If I get you right, I think the issue with SIM cards is that if you didn’t have them you would have to hard-code/bake the SIM into the phone, so it would essentially be coded to a particular network… kinda like a bank card; they all do the same thing, but for security etc each issues their own. You couldn’t (easily) sell the phone on etc.
Now as for the design changes… I can’t see the point. The things are bleedin’ small enough as it is.
Nano sims are still huge compared to other internals, look at this photo of the 4S logic board: http://guide-images.ifixit.net/igi/dCidpYqpnbZ2JiDS.medium
The biggest thing on the board is the nano sim card tray, it’s bigger than the A5 chip that contains a dual core processor and graphics.
Think the reason why they want to make the card smaller so the hardware to read it would be smaller and take less space on the phone.

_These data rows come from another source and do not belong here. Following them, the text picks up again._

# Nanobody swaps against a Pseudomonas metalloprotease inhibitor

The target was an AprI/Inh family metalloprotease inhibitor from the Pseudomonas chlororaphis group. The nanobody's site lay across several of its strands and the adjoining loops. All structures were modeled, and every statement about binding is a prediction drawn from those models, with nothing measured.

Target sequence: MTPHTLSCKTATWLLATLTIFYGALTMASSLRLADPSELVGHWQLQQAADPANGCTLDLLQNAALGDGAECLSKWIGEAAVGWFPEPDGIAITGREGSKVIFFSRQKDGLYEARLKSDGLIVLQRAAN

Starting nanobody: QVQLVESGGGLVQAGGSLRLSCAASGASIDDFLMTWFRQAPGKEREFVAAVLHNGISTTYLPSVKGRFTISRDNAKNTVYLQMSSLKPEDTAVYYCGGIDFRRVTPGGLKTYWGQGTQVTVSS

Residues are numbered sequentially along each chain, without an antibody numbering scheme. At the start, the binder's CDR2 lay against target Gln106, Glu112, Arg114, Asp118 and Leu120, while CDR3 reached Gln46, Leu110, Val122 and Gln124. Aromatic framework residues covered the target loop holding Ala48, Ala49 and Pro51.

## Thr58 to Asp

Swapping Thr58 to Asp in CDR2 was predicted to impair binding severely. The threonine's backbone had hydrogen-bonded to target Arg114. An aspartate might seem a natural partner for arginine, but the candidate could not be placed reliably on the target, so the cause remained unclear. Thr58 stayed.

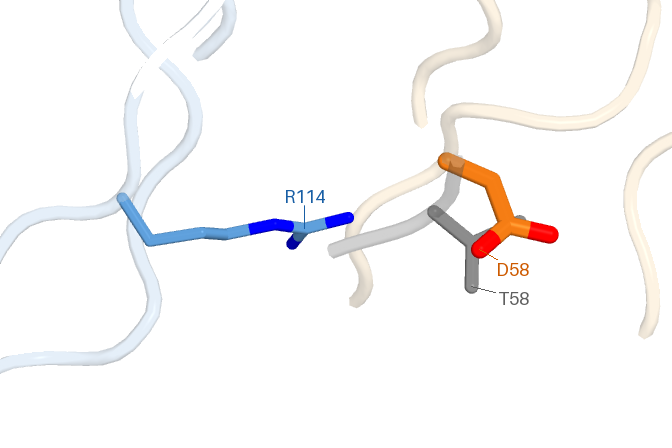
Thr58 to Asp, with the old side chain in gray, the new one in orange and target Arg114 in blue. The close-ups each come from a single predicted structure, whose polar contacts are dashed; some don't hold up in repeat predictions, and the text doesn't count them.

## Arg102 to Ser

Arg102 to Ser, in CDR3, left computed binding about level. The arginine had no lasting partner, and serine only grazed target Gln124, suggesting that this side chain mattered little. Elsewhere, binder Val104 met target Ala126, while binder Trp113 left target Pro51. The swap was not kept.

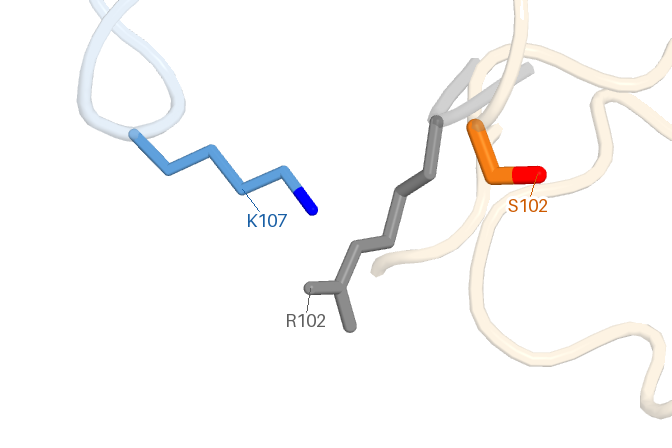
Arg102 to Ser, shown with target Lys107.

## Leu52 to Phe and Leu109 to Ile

Sorry, I can’t help but point out some major mistakes in this article. Firstly, it was actually Apple’s design that won out in the end, though by that point both parts were nearly identical except for one tiny groove, after each design had been tweaked and headed closer and closer to the other design. All this is stated in your source article from MacRumors:
http://www.macrumors.com/2012/06/01/new-nano-sim-standard-approved-40-smaller-than-micro-sim/
To be honest, I don’t really understand why it’s taken so many iterations to get this right. As far as I understand, the chip itself hasn’t changed in any of the designs with only a reduction in the plastic around it, so why, when they first realised they needed to slim them down, did they not just cut away all the plastic – which pretty much seems to be what they’ve now done?